> _YOUR ASSIGNMENT_
In the data that follows, find each line containing "phasin" and copy it.

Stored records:

▼▼▼

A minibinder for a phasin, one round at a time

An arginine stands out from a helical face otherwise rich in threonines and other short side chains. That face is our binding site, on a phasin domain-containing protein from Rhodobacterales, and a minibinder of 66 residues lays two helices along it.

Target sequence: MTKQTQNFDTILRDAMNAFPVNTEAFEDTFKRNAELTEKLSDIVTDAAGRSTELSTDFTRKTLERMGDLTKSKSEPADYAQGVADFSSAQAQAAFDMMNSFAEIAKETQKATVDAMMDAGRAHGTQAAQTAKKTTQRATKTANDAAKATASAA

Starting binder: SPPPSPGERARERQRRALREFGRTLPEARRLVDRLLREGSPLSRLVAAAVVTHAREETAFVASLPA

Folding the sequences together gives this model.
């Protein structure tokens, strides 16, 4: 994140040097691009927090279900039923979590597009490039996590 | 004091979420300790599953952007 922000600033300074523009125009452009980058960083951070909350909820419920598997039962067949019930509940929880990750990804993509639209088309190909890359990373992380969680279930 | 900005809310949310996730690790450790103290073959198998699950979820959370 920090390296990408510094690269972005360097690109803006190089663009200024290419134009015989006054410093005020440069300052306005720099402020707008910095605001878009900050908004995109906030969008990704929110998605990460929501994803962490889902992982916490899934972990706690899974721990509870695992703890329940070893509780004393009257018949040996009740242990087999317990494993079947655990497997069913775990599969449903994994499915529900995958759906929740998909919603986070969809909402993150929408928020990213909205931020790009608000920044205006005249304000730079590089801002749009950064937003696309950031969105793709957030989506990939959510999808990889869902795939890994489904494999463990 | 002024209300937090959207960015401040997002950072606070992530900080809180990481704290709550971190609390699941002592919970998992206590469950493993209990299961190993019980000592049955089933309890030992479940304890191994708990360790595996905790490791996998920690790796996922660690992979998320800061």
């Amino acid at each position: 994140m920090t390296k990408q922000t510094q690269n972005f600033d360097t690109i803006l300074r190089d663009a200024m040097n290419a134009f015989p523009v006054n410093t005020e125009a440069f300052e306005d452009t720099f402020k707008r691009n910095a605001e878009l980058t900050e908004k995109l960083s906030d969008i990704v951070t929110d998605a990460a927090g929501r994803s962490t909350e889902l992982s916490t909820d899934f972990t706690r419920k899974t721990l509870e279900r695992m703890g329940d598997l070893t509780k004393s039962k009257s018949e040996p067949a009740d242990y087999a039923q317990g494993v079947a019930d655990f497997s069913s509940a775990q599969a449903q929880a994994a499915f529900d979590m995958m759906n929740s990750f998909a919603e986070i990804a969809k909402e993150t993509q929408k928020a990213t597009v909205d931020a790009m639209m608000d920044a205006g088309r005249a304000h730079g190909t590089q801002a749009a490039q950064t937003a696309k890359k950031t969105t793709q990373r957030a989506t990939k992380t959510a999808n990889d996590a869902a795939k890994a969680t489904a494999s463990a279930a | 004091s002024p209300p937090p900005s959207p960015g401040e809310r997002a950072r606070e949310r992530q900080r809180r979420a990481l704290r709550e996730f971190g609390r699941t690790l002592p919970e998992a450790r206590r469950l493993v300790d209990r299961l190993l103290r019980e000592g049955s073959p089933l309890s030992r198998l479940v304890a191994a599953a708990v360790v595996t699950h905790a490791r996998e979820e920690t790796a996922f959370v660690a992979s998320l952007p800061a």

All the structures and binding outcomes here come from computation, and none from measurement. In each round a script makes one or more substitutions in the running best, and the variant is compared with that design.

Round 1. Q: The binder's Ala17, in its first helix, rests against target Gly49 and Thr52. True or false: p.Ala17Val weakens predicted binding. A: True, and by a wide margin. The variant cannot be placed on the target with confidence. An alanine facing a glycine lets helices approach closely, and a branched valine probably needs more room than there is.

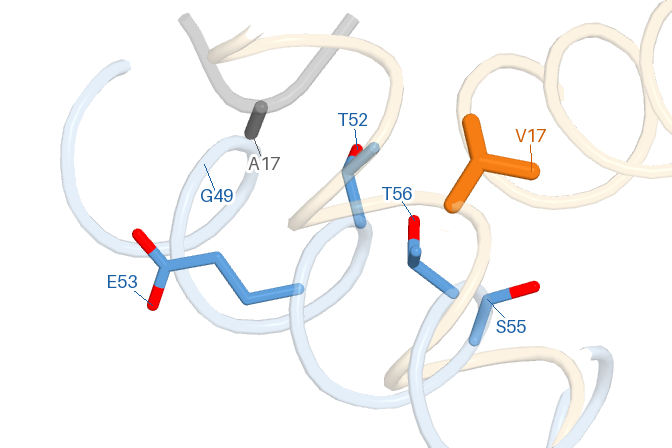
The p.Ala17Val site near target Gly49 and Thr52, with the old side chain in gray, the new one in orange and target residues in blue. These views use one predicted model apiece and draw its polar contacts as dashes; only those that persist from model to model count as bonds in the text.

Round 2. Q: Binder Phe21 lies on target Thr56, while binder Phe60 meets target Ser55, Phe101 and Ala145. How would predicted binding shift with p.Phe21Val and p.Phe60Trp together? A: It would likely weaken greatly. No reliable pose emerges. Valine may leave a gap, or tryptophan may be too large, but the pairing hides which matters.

▲▲▲

> _ANSWER SECTION_
A minibinder for a phasin, one round at a time
An arginine stands out from a helical face otherwise rich in threonines and other short side chains. That face is our binding site, on a phasin domain-containing protein from Rhodobacterales, and a minibinder of 66 residues lays two helices along it.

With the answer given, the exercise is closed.